Diberitakan sebelumnya, 57 pegawai dinyatakan tak bisa lagi bekerja di KPK karena mereka tak bisa menjadi ASN sesuai mandat UU KPK Nomor 19 Tahun 2019 per akhir September mendatang. Para pegawai tersebut di antaranya penyidik senior KPK Novel Baswedan dan Ambarita Damanik, Ketua Wadah Pegawai KPK Yudi Purnomo, penyelidik KPK Harun Al-Rasyid, serta puluhan nama lainnya.
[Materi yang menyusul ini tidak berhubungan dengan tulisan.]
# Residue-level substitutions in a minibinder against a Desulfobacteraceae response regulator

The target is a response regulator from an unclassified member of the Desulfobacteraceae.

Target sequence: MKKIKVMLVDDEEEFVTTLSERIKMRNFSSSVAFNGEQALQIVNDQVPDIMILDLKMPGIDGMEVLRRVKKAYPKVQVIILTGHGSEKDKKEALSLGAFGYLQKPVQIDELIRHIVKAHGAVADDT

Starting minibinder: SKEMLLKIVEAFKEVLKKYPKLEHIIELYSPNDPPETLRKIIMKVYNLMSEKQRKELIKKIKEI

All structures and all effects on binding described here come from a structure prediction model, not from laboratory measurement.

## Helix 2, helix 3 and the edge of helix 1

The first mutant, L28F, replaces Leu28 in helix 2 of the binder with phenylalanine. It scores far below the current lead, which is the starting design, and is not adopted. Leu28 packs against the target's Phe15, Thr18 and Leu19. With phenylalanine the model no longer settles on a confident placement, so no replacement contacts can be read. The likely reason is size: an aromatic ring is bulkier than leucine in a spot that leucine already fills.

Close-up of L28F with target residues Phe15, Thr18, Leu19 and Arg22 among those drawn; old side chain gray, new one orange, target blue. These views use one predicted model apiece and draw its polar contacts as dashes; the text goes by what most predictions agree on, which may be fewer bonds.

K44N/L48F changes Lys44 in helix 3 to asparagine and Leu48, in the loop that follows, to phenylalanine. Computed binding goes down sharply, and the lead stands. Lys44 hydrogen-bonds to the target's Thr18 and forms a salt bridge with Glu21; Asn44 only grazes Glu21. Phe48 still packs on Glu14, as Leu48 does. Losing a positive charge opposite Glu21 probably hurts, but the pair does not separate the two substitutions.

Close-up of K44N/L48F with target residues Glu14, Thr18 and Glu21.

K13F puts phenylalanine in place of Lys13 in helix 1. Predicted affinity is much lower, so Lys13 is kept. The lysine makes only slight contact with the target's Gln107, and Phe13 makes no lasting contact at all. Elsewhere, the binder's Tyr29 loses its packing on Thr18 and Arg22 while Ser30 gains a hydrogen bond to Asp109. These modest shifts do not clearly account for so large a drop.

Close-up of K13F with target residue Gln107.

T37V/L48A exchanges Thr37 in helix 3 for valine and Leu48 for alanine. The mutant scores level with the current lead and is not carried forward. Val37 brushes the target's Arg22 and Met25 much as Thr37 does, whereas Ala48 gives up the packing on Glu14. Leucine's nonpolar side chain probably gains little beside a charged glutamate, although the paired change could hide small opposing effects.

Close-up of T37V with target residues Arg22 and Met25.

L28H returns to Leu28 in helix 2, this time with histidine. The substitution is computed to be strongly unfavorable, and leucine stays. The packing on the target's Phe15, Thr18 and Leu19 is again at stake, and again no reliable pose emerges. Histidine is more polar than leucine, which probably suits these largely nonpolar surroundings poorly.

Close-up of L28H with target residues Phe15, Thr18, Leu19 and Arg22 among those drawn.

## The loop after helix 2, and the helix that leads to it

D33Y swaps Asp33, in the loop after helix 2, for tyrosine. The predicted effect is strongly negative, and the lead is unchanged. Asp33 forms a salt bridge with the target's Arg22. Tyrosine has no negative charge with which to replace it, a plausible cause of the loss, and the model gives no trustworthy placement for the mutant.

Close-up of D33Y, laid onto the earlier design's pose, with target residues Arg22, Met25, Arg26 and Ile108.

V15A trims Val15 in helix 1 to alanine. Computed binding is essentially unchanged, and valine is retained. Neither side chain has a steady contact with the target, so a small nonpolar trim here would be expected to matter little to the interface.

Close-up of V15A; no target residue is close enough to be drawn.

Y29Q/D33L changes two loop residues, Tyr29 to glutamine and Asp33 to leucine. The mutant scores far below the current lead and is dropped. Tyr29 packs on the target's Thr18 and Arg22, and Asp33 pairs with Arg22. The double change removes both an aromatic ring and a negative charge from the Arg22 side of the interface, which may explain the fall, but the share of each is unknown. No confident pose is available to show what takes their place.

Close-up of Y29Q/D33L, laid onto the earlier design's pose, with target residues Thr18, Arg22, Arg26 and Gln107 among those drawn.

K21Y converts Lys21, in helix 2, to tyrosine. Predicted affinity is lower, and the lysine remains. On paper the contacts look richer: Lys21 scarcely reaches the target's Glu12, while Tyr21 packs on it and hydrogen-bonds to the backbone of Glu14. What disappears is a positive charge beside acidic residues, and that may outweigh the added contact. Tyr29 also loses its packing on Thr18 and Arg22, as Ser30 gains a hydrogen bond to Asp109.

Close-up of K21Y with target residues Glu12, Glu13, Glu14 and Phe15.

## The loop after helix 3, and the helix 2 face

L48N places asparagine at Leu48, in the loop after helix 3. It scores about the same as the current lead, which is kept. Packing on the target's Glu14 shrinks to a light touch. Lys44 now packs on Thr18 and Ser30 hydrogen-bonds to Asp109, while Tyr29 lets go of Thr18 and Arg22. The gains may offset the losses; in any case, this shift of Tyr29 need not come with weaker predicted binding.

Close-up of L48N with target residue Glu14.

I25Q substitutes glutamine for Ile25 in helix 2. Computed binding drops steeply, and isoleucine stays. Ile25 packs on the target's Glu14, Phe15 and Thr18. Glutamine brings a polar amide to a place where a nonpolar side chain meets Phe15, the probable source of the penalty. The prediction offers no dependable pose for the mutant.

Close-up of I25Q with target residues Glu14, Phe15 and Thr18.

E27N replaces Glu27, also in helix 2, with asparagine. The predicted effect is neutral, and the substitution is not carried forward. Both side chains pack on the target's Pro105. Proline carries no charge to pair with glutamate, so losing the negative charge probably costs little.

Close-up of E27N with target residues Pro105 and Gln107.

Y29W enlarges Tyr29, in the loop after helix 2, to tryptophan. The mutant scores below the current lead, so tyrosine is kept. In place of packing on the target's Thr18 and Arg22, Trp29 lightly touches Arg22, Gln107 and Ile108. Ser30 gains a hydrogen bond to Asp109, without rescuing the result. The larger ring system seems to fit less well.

Komisi antirasuah berdalih ketidakbisaan mereka menjadi ASN bukan karena aturan perundangan seperti Perkom KPK Nomor 1 Tahun 2021 melainkan karena hasil asesmen mereka.

Tak hanya itu, KPK juga memastikan para pegawai telah diberikan kesempatan yang sama meski mereka telah melewati batas usia atau pernah berhenti menjadi ASN.

Hanya saja, keputusan itu menimbulkan polemik mengingat ditemukannya sejumlah maladministrasi dan penyalahgunaan wewenang dalam proses TWK oleh Ombudsman RI. Tak hanya itu, Komnas HAM juga menemukan adanya pelanggaran 11 hak para pegawai.

Sehingga, hal ini menjadi polemik. Apalagi, KPK dan Badan Kepegawaian Negara (BKN) tidak mau menindaklanjuti tindakan korektif maupun rekomendasi yang masing-masing dikeluarkan oleh Ombudsman RI dan Komnas HAM.